Scientific classification
Termites are insects in the Animal kingdom, which is divided into Phyla, a section of which is Arthropoda, a section of which is Insecta which is then split into Orders, one of which is Isoptera (termites) then we get to the Genus and then the species and then the variants (sub-species). The plural of genus is genera. When in print, the latin names of the Genus and species are set in italics with a capital for the first letter of the Genus name and no capital on the species name. When the species is referred to again, it is shown with the capital letter only of the Genus, dot, then the species name. examples: Coptotermes acinaciformis repeated as C.acinaciformis.
Species
See Scientific classification
Subterranean termites
They begin their colony in wood in the ground from which they derive three of their necessities: security, food and a constant source of moisture to humidify their nest. Whenever they leave the soil to find other food sources, they construct ‘mud’tunnels and use the same ‘mud’to block openings such as cracks and splits into where they are eating.
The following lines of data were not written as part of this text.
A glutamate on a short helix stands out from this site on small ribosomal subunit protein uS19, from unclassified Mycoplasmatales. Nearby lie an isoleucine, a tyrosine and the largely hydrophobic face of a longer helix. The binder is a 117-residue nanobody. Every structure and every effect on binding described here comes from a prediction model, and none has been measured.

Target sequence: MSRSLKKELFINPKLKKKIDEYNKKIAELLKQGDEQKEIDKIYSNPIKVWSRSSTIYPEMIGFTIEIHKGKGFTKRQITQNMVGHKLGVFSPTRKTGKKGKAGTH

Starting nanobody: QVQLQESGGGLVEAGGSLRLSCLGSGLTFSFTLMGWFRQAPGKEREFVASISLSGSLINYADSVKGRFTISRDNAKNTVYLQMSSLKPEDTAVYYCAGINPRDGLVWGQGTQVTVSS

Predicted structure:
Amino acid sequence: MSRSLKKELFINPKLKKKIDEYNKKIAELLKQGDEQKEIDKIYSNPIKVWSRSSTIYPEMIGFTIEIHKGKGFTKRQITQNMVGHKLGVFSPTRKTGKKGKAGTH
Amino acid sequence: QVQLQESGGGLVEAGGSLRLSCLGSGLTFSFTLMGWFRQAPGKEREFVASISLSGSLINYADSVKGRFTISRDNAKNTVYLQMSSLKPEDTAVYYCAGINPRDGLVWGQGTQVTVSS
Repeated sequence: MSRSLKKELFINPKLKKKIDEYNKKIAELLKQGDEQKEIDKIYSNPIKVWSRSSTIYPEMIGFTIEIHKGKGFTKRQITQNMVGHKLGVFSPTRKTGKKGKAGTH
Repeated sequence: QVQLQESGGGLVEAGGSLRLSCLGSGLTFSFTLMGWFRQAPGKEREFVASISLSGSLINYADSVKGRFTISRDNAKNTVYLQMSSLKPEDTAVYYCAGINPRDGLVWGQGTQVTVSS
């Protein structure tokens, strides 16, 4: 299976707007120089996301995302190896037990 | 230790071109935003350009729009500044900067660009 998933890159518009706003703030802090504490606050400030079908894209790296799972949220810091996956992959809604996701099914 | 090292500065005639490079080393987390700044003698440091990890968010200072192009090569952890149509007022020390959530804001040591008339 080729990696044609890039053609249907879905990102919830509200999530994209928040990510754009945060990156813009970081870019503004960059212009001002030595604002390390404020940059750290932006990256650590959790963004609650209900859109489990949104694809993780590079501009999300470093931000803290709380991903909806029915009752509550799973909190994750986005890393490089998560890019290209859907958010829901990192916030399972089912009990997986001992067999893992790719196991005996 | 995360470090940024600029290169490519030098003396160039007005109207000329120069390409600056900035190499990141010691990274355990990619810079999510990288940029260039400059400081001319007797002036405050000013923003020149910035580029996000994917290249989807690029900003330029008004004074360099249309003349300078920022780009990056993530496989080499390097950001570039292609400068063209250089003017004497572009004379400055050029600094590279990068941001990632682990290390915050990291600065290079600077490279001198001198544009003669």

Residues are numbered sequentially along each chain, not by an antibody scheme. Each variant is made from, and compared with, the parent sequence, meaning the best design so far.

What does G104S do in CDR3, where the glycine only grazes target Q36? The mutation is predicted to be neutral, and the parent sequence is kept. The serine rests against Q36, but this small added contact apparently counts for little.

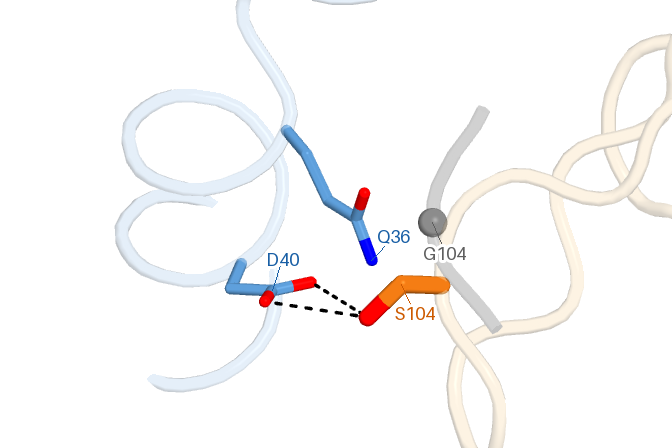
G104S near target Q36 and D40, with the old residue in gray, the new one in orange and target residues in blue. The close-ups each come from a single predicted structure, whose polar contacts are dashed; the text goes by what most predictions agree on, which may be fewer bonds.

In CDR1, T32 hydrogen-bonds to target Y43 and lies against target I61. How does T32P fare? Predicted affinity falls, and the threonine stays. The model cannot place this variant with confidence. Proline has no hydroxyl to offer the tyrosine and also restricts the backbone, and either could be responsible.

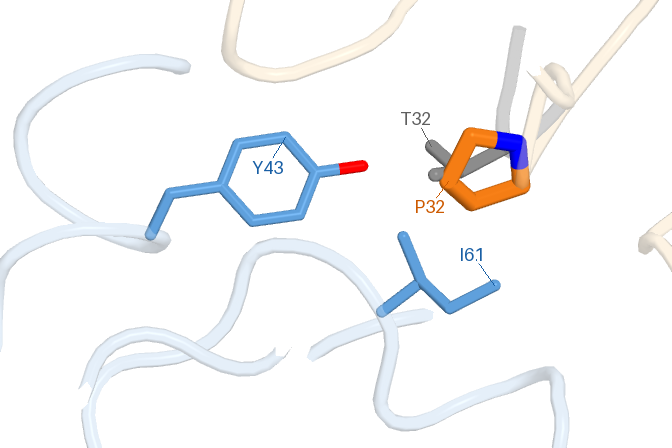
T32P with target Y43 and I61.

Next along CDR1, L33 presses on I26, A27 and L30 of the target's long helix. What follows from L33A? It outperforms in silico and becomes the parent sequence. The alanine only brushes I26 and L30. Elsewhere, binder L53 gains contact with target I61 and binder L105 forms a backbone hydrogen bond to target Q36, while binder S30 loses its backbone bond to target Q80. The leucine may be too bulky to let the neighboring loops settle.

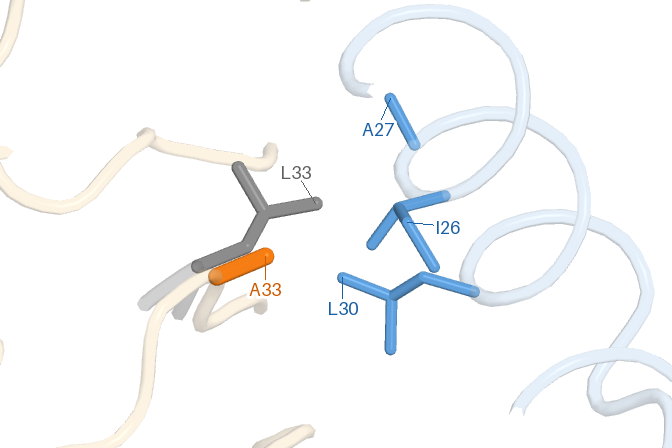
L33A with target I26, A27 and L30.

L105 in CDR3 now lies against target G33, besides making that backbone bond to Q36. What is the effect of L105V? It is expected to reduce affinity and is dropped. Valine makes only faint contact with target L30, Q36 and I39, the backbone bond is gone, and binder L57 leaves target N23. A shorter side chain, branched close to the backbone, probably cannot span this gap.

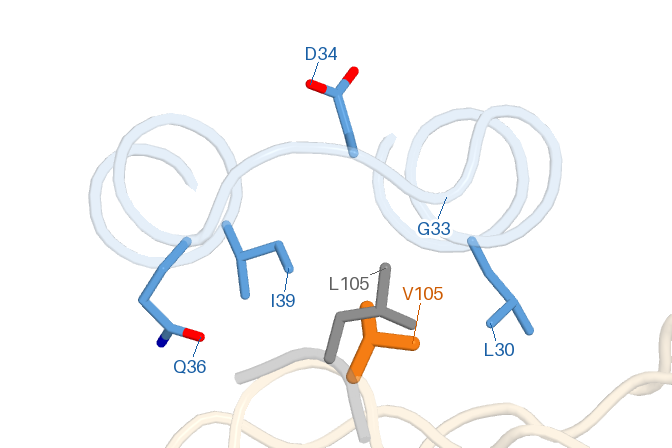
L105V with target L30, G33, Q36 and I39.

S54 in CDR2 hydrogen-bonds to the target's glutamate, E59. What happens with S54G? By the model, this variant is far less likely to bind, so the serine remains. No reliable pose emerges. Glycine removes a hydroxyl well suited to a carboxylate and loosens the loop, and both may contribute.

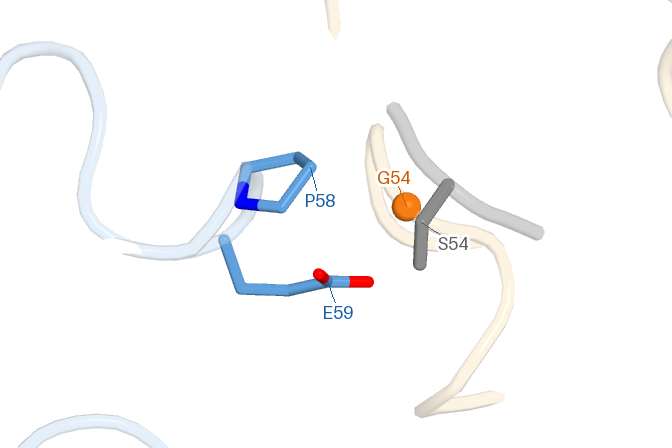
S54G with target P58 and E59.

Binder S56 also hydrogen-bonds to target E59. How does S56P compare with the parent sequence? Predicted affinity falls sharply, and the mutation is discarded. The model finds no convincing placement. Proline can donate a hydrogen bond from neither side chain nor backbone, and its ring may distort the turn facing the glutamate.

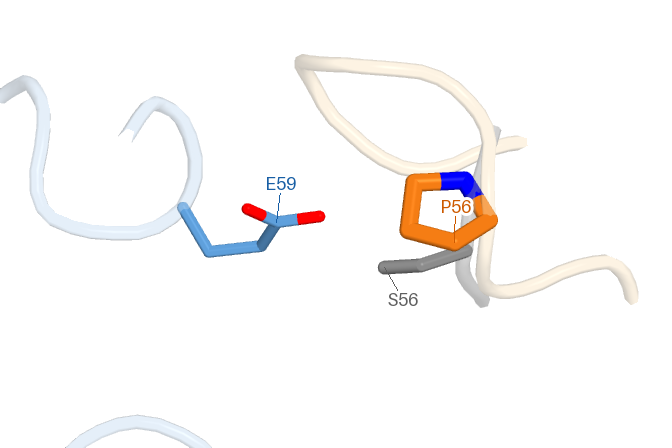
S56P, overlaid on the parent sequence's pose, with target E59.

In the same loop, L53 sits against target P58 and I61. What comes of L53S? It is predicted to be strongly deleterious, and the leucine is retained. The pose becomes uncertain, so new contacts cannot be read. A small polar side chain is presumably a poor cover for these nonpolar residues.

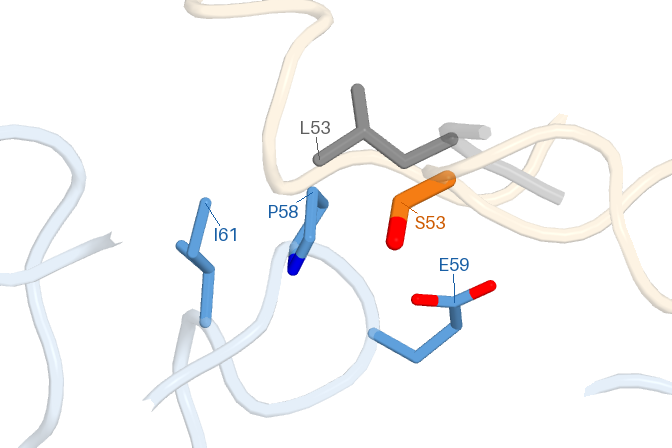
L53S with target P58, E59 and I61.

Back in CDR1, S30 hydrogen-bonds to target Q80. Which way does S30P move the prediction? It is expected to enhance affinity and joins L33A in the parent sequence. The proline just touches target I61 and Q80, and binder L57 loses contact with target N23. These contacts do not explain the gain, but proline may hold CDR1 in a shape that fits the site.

Subterranean termites may build mounds, begin their colony in the base of a tree, or having begun in a small piece of wood in soil, construct their nest entirely below soil level from which they radiate in many directions to additional food sources.
Swarming
Most pest termites swarm in early summer when the temperature and humidity inside the colony is more closely matched by the outside warm and humid conditions. Depending on where you live, these colonising flights take place from October to early December. The big event is usually early evening after rain when the warmth and humidity is high and there is little or no wind. If you see flying termites and you are sure you won’t be the victim of lightning, get a powerful torch and wander around to see if you can find where they are emerging from. Their nest will be close by.
Termite scouts
Most termite colonies begin with just the royals finding their three necessities: food, moisture and security. The initial food source may be quite small and before it is totally consumed, scouts are sent out, above ground to find a new food source. Amazing stories of distances and difficulties conquered are told when pest professionals get together. Scouts leave pheromone markers on the way back to the nearest part of the current workings and, maybe after a committee evaluation meeting, a construction team is allocated the responsibility of making a secure tunnel to the new food —usually in reasonably direct line.
Tunnels
See ‘mud’ and ‘subterranean termites’.